I did not watch our Head of Government’s performance on TV. But I guess by now, the Moroccan public will take a keen interest in the essential mechanism of economic interactions. Mr Benkirane’s favourite catchphrase “God’s Will” might not be as helpful as he makes out.

A strong negative correlation between Consumption and Net Exports, compounded by the strong contribution of the former to GDP growth

First off, the graph opposite just shows the insanity and how unsustainable the subsidies are: Moroccan has a structural deficit in its trade balance, and the compensation fund does not subsidize household consumption, but chiefly subsidizing the trade deficit. As such, the Moroccan government’s hands are tied: if they decide to reform radically the compensation fund, or address the problem of trade balance and balance of payments, this would mean doing away with a reliable source of growth -household consumption- and a lucrative source of fiscal receipts.

Household consumption is a curse no longer in disguise: the weaker foreign demand for Moroccan exports from the Eurozone, the stronger our economy will have to rely on domestic consumption, the heavier the weight of subsidies on public finances, with a paradoxical effect on government receipts, but only up to a point.

The idea is thus to achieve a three-fold objective:

First, reform the compensation fund in an effort to address the structural weaknesses of the Budget.

Second, direct relief to households genuinely in need for it.

Third, balance domestic consumption so as to make Exports a viable substitution in terms of growth contribution.

The Iranian example provided by fellow blogger Omar El Hayani is too inflationary, and I am afraid his computations were a bit far-off base: suffice to say these computations should be done at the household level (400 dirhams per person allowance does not sound to be a viable program at any rate). A household-based direct subsidy in form of cash relief ought to perform better, with a nation-wide benchmark.

The idea is simple enough to avoid the ritual pitfalls of ‘Institutional Shortcomings’ (codeword for government corruption) by applying a small device from Game Theory properties: the subsidy is computed on the basis of a composite basket of goods a median household usually spends money on. The advantage of such a mechanism is that all those households below the Median would automatically benefit from it, regardless of their declared type of consumption. As for the better off households above the median, they have the choice between keeping on with their existing patterns of consumption -and charged more for it- or reduce their consumption absolute levels so as to match the subsidized median basket eligible for the cash relief, which results in a reduction in their consumption in absolute value. This is a win-win outcome: poorer households observe their purchasing power is stable or improving, and the wealthier Moroccans are given the opportunity to pay the true price of their consumption.

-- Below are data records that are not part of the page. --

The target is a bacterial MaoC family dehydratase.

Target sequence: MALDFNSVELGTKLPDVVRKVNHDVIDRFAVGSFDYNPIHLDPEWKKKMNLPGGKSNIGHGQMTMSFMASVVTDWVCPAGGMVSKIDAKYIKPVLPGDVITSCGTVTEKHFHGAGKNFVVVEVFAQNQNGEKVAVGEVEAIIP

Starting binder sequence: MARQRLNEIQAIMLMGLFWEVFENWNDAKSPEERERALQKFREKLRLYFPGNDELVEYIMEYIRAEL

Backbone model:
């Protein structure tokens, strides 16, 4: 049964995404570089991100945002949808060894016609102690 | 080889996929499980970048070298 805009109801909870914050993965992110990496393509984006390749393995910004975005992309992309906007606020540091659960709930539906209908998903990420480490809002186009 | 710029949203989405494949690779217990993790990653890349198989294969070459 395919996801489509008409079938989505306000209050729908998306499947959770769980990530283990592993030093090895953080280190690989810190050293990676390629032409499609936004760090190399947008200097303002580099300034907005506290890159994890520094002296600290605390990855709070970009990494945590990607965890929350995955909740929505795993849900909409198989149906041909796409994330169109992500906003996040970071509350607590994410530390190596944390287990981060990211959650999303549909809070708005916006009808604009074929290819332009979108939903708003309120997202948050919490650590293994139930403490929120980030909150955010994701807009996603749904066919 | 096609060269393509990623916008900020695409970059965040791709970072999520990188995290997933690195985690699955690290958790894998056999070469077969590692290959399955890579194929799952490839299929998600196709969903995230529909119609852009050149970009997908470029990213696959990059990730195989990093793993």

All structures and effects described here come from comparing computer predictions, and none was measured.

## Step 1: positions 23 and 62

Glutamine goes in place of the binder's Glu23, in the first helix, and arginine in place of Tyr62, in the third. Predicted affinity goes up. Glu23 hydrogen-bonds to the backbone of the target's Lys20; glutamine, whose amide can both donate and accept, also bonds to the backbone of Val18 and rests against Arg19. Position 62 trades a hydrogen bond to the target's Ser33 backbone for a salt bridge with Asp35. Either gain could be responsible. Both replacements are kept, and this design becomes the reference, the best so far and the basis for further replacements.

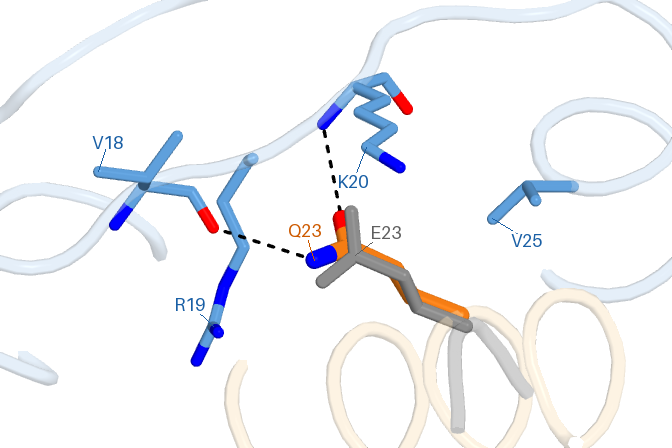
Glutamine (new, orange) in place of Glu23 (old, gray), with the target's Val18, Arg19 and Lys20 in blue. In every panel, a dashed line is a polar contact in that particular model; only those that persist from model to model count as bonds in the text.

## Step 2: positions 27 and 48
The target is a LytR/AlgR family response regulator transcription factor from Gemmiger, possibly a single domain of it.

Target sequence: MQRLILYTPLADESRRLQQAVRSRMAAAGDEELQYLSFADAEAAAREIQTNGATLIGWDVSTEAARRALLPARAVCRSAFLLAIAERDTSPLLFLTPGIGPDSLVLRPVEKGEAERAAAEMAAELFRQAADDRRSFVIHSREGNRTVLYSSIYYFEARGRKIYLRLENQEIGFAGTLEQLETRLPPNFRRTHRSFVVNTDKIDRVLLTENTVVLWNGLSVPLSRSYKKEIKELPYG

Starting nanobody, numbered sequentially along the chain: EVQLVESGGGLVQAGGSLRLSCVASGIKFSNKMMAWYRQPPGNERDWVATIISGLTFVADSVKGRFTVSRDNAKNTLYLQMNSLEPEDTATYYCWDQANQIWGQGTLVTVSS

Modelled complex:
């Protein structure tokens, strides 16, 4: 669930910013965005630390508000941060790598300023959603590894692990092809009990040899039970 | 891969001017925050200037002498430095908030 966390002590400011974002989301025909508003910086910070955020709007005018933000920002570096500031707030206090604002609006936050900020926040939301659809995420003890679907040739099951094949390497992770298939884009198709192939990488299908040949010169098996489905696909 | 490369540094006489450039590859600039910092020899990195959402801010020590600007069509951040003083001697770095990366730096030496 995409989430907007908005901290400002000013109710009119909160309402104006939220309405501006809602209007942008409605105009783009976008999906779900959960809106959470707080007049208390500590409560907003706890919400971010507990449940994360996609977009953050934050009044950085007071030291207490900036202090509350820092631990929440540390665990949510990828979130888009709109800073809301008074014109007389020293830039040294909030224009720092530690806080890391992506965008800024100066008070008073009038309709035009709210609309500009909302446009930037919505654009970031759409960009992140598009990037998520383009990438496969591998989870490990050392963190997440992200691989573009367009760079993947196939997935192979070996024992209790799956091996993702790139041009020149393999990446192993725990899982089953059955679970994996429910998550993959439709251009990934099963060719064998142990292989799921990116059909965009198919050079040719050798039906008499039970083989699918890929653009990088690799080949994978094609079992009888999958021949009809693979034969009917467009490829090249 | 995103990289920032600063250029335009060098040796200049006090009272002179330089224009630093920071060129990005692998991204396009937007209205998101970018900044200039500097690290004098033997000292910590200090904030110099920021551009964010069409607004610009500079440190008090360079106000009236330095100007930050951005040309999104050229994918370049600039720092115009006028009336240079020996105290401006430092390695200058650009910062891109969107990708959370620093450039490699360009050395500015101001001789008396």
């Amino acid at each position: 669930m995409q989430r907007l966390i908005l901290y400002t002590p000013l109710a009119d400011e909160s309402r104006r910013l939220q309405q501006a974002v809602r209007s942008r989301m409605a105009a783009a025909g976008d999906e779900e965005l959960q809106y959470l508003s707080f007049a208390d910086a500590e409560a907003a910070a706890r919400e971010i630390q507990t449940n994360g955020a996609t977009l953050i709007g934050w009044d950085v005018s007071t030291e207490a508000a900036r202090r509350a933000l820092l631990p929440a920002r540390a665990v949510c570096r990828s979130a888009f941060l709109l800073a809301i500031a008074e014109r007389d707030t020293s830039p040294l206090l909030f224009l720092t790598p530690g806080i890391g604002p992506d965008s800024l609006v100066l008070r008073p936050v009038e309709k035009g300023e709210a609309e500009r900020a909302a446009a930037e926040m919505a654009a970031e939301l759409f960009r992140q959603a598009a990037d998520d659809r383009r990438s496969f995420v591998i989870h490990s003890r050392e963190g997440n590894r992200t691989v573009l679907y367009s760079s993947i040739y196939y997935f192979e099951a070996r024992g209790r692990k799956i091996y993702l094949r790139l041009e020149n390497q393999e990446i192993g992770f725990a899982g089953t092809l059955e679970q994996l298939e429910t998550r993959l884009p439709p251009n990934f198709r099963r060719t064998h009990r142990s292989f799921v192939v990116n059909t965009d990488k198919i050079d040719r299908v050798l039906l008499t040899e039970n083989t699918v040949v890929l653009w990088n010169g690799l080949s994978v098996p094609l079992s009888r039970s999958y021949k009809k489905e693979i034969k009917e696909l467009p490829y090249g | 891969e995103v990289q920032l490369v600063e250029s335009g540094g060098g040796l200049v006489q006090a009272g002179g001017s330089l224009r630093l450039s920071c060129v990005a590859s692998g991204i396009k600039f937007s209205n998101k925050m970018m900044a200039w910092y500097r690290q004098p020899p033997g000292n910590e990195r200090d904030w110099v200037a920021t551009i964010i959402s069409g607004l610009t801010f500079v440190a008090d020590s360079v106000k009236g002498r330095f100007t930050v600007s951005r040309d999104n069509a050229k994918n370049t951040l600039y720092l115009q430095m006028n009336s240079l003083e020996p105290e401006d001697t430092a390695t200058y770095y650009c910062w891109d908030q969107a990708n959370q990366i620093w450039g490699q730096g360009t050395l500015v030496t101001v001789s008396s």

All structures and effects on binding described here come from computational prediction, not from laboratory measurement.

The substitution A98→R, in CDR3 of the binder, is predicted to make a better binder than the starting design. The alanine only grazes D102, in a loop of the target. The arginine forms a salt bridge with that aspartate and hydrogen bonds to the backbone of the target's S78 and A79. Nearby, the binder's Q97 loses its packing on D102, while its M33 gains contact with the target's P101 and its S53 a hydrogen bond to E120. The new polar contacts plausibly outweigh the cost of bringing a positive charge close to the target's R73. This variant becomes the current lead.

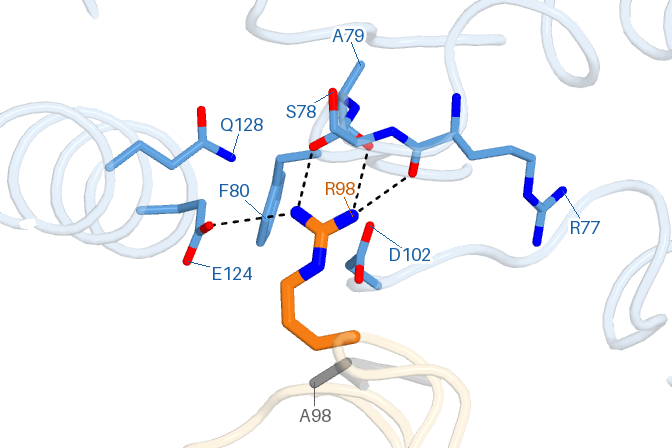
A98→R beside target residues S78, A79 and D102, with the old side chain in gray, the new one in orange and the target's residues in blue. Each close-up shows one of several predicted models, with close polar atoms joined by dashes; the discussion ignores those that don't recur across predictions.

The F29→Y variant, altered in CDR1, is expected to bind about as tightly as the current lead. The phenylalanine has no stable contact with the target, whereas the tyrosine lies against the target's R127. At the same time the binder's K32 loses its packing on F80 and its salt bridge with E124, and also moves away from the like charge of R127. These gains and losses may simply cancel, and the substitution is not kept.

This model has the advantage of deflecting inflation away from the vulnerable households: lest we forget, about a third of household consumption in Morocco is concentred in the hands of 10% wealthiest households, these are the ones benefiting from the current system of subsidies, and these are the ones behind any sizeable inflationary shock.

Consider HCP’s households survey in 2000-2001: The average share of income devoted to food consumption established itself around 41%. The figure itself, when compared to the median share of consumption (47%) shows how skewed household consumption is in favour of the wealthiest, even though these consume only a little more than 30% of their disposable income.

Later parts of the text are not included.